• _Exercise_
Lines of the records that hold the word "oxidase" are to be counted; give the number and nothing more.

• _Stored data_
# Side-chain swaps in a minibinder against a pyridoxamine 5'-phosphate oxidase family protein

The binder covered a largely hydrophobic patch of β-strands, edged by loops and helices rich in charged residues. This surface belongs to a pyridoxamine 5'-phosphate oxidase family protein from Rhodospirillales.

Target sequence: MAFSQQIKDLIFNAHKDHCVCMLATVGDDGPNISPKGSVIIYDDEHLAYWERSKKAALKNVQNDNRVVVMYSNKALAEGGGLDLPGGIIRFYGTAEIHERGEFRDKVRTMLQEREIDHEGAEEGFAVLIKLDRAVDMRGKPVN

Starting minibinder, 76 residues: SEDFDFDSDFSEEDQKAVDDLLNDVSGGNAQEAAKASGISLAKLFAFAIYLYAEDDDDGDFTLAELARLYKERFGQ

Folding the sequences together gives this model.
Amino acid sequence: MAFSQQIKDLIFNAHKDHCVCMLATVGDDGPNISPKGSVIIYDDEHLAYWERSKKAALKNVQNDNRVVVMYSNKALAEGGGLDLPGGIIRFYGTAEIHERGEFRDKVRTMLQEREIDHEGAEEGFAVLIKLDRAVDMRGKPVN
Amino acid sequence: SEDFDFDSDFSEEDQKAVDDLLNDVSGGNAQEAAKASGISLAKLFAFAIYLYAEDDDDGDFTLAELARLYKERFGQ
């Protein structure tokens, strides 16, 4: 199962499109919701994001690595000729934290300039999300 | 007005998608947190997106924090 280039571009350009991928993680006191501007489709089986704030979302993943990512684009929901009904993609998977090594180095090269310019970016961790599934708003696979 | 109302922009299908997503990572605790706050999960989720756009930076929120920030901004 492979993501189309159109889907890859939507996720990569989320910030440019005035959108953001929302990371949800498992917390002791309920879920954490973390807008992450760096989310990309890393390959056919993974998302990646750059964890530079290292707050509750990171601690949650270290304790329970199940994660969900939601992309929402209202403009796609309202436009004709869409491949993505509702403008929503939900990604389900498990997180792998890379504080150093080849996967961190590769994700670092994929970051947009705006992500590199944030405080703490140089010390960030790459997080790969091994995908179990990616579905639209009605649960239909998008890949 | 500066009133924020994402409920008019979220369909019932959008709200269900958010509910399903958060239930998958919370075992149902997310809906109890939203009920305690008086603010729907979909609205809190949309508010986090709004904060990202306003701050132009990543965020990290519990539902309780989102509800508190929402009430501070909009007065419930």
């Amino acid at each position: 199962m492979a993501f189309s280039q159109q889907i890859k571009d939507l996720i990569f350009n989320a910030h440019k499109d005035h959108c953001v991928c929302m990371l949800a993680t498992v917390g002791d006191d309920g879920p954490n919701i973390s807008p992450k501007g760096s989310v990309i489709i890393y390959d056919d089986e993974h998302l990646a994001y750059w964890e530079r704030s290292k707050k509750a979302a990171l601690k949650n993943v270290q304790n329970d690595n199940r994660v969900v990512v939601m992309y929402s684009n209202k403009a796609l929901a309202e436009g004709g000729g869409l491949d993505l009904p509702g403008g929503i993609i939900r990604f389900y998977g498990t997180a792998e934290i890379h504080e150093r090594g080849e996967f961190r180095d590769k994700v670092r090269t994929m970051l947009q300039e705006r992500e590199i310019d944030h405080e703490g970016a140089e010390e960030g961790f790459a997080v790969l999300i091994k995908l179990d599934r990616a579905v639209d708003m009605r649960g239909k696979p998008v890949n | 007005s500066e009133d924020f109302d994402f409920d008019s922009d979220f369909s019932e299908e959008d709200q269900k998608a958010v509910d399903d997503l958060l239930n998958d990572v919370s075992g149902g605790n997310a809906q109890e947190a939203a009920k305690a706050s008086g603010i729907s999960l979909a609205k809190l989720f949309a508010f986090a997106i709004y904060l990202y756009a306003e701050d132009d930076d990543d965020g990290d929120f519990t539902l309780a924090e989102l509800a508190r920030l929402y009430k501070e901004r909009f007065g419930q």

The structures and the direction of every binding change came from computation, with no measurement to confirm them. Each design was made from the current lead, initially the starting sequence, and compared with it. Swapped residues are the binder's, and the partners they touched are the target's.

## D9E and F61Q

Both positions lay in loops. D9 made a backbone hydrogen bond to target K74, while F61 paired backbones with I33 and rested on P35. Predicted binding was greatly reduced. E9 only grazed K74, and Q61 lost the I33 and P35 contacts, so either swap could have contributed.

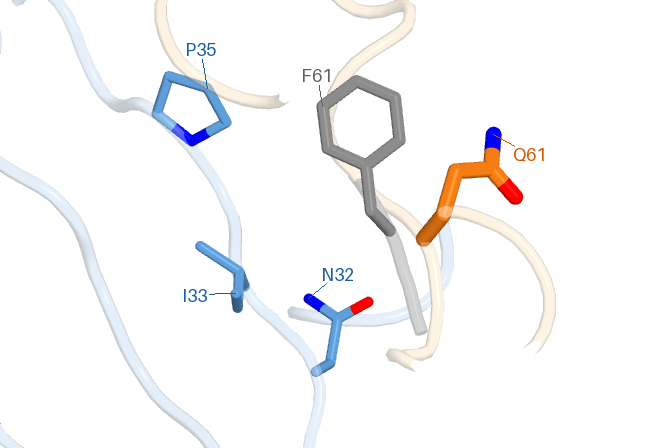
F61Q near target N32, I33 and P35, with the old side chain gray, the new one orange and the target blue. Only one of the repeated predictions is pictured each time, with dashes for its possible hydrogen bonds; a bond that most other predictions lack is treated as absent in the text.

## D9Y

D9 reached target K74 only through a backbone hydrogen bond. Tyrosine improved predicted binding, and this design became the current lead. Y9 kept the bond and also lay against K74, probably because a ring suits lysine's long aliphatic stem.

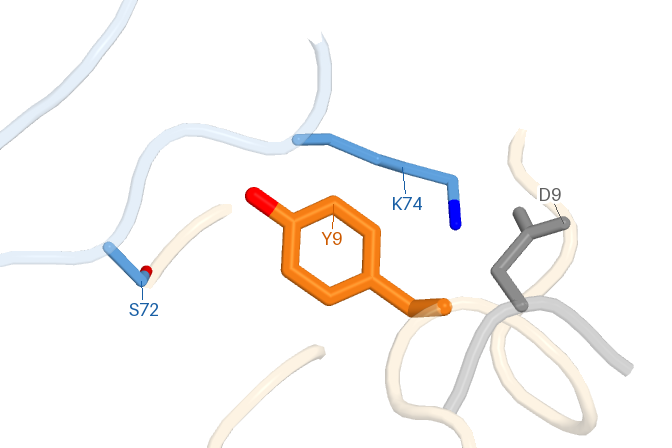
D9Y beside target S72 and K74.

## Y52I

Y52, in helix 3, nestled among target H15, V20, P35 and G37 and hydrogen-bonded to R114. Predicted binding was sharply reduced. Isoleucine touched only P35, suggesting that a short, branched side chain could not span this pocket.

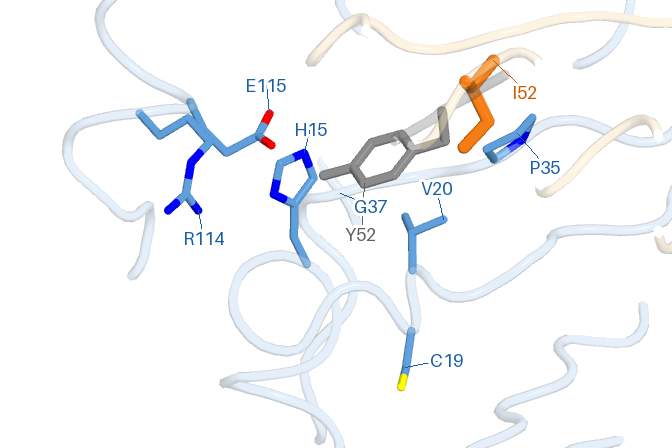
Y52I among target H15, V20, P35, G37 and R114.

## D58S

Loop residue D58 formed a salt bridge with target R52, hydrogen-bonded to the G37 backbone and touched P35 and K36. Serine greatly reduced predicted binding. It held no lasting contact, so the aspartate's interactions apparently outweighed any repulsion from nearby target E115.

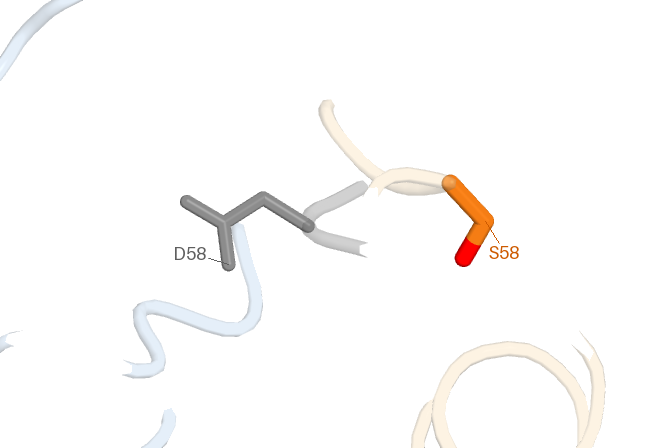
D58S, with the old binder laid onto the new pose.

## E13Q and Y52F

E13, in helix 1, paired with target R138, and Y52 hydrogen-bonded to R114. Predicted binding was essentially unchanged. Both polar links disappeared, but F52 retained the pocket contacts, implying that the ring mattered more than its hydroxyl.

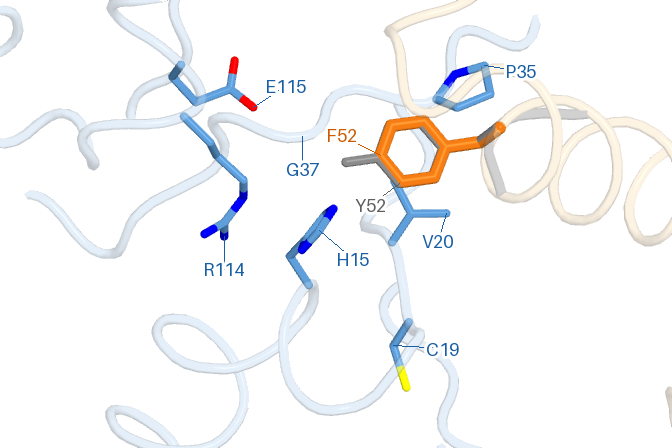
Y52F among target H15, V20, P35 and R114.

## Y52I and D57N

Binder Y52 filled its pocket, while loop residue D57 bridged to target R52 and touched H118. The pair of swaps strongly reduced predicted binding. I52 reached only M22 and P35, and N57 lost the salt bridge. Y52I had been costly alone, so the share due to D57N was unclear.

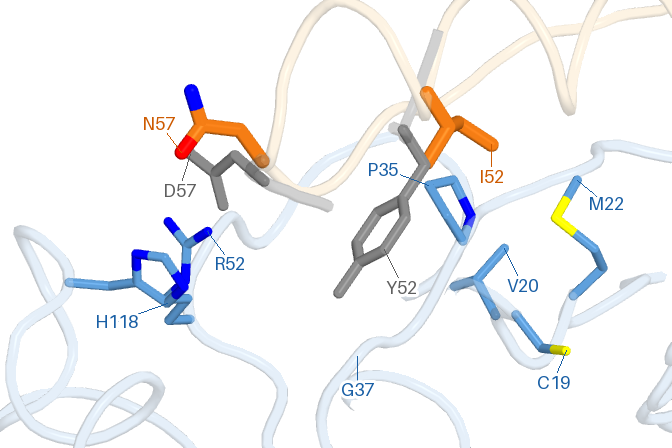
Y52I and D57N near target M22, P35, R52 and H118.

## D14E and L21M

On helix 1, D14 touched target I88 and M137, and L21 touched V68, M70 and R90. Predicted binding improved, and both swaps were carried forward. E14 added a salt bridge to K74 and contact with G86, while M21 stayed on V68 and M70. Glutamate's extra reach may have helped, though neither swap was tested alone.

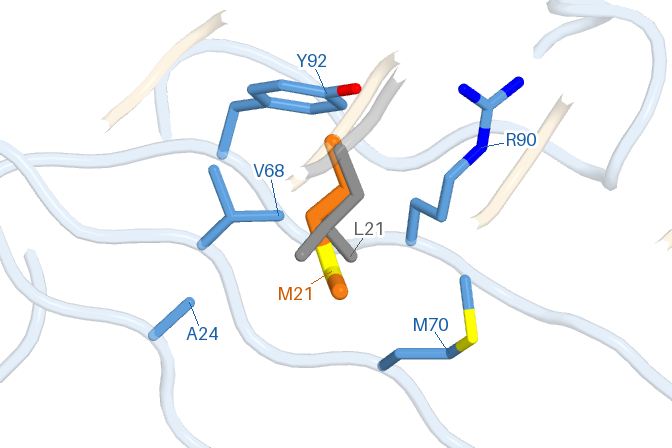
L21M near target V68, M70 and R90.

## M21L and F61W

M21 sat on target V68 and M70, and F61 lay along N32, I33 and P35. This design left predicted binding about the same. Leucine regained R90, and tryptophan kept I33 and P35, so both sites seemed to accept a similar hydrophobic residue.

• _Completed task_
2